Singapore’s government posts more than S$10 billion in procurement opportunities on GeBIZ every year, open to ~30,000 registered suppliers. The raw data is public — but there was no way for the public or ministries themselves to see how that spending breaks down. GeViz is an interactive dashboard built to close that gap.
My role: Develop R Shiny visualisations and web app. Built with Sheryl Chong and Nguyen Dang Thanh Ha as part of IS428 Visual Analytics at SMU.
The gap in the raw data
Three things were missing or messy in the open GeBIZ dataset before we could visualise anything:
- No ministry field. Only agency and supplier. We scraped the Singapore Government Directory to map each agency to its parent ministry.
- No procurement category. Without it, no “what does the government actually spend on?” view was possible.
- Inconsistent agency names. Some embedded the ministry, some didn’t — a naming cleanup.
Classifying procurements from tender descriptions
To backfill procurement category, I trained a multi-class text classifier on the subset of tenders that did have categories, then applied it to the rest.
Pipeline: tf-idf on tender descriptions → benchmark four classifiers in scikit-learn.
| Model | Accuracy |
|---|---|
| Linear SVM | 0.899 |
| Logistic Regression | 0.687 |
| Multinomial Naive Bayes | 0.592 |
| Random Forest | 0.273 |
Linear SVM won. With a high-dimensional tf-idf feature space, a linear kernel was enough — non-linear mapping wouldn’t have helped and would have cost training time.
We didn’t resample the imbalanced classes. The majority categories (e.g. Services) are exactly the ones decision-makers care about most, so prediction bias toward them was acceptable here.
The dashboard
Four linked views, each answering a different question:
- Treemap — an overview of ministry spending by agency and category. Box size = number of contracts, colour intensity = total dollar amount.
- Network diagram (visNetwork) — agency–supplier relationships under a selected ministry. Surfaces shared suppliers across agencies.
- Sankey diagram (networkD3) — cash flow between a selected agency and its suppliers for a chosen category. Path thickness = dollar amount.
- Word cloud + description table (wordcloud2) — top keywords across tender descriptions, with a searchable, sortable table to drill into individual awards.
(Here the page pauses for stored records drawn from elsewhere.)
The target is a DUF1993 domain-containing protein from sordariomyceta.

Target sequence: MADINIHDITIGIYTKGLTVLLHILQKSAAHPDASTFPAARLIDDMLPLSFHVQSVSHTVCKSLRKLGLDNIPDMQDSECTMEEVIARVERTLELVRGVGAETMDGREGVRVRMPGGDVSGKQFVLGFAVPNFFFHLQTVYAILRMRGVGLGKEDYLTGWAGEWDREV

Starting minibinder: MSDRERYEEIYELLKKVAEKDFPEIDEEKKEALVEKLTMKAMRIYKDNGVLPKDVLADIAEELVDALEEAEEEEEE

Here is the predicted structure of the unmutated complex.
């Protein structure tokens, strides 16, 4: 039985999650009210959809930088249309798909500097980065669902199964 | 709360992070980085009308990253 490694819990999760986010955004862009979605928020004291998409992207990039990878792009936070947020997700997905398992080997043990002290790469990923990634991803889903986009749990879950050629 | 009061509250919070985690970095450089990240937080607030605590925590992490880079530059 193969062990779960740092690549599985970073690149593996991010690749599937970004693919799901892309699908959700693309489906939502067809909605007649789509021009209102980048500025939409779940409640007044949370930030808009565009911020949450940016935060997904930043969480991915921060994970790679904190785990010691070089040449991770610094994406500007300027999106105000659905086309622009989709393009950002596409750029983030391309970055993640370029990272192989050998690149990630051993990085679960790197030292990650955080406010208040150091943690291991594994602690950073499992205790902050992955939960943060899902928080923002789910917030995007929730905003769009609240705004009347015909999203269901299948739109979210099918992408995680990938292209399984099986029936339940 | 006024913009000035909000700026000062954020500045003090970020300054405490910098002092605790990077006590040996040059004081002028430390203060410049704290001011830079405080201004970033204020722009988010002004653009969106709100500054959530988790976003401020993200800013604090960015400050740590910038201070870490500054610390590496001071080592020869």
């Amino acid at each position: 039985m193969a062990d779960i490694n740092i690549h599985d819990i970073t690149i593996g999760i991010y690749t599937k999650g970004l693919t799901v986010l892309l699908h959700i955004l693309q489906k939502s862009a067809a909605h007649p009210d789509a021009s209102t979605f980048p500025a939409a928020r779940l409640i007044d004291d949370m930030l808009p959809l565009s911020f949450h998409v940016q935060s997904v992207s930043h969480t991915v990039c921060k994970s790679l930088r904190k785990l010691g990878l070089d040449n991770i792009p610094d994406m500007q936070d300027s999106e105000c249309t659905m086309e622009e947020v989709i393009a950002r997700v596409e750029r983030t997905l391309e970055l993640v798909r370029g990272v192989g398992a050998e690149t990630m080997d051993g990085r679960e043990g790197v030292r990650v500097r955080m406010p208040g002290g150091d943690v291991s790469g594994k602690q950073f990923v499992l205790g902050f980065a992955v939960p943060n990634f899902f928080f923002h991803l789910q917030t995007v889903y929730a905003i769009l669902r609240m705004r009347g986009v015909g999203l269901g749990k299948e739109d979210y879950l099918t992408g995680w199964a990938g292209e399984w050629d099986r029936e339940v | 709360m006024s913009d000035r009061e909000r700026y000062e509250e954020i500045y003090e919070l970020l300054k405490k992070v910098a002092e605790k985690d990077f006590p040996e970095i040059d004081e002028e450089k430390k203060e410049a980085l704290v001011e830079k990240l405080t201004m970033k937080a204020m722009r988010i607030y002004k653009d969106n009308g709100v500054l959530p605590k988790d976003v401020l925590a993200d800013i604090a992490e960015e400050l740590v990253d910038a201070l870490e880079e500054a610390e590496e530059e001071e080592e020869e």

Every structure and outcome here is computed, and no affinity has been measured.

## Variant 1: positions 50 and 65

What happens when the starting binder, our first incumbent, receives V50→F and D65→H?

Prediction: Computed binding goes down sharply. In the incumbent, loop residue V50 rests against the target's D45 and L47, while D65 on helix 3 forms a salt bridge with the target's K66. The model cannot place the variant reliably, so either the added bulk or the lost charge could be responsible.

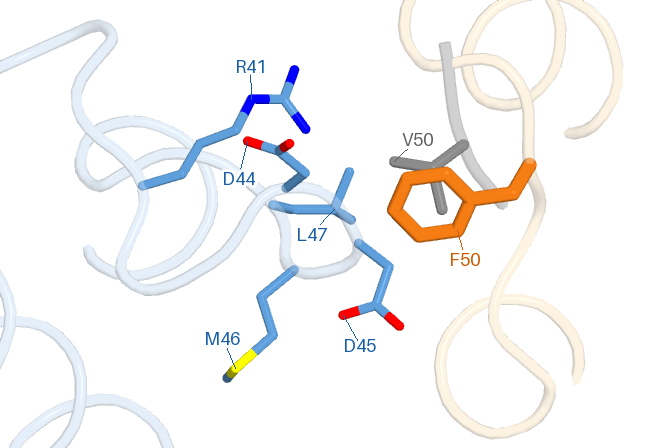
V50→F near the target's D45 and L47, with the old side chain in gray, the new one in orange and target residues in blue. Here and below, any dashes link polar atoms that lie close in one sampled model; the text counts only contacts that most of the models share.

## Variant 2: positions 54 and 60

Filters (year, ministry, agency, category, awarded-amount range) thread through every view so the user can move from overview → relationship → cash flow → specific tender without losing context.
What it surfaces
Running the PMO through the dashboard for 2017: Public Service Division had the largest single spend (~S$123M on Services), but GovTech ran the most contracts. Drilling into GovTech’s IT & Telecom category, NCS and Accenture dominated supply — and NCS recurred as a top supplier across MAS, PSD and GovTech, matching its real-world role as the government’s primary ICT provider.
Stack
R Shiny · dplyr · ggplot2 · treemap · visNetwork · networkD3 · wordcloud2 · Python (scikit-learn) for the classifier · deployed on shinyapps.io.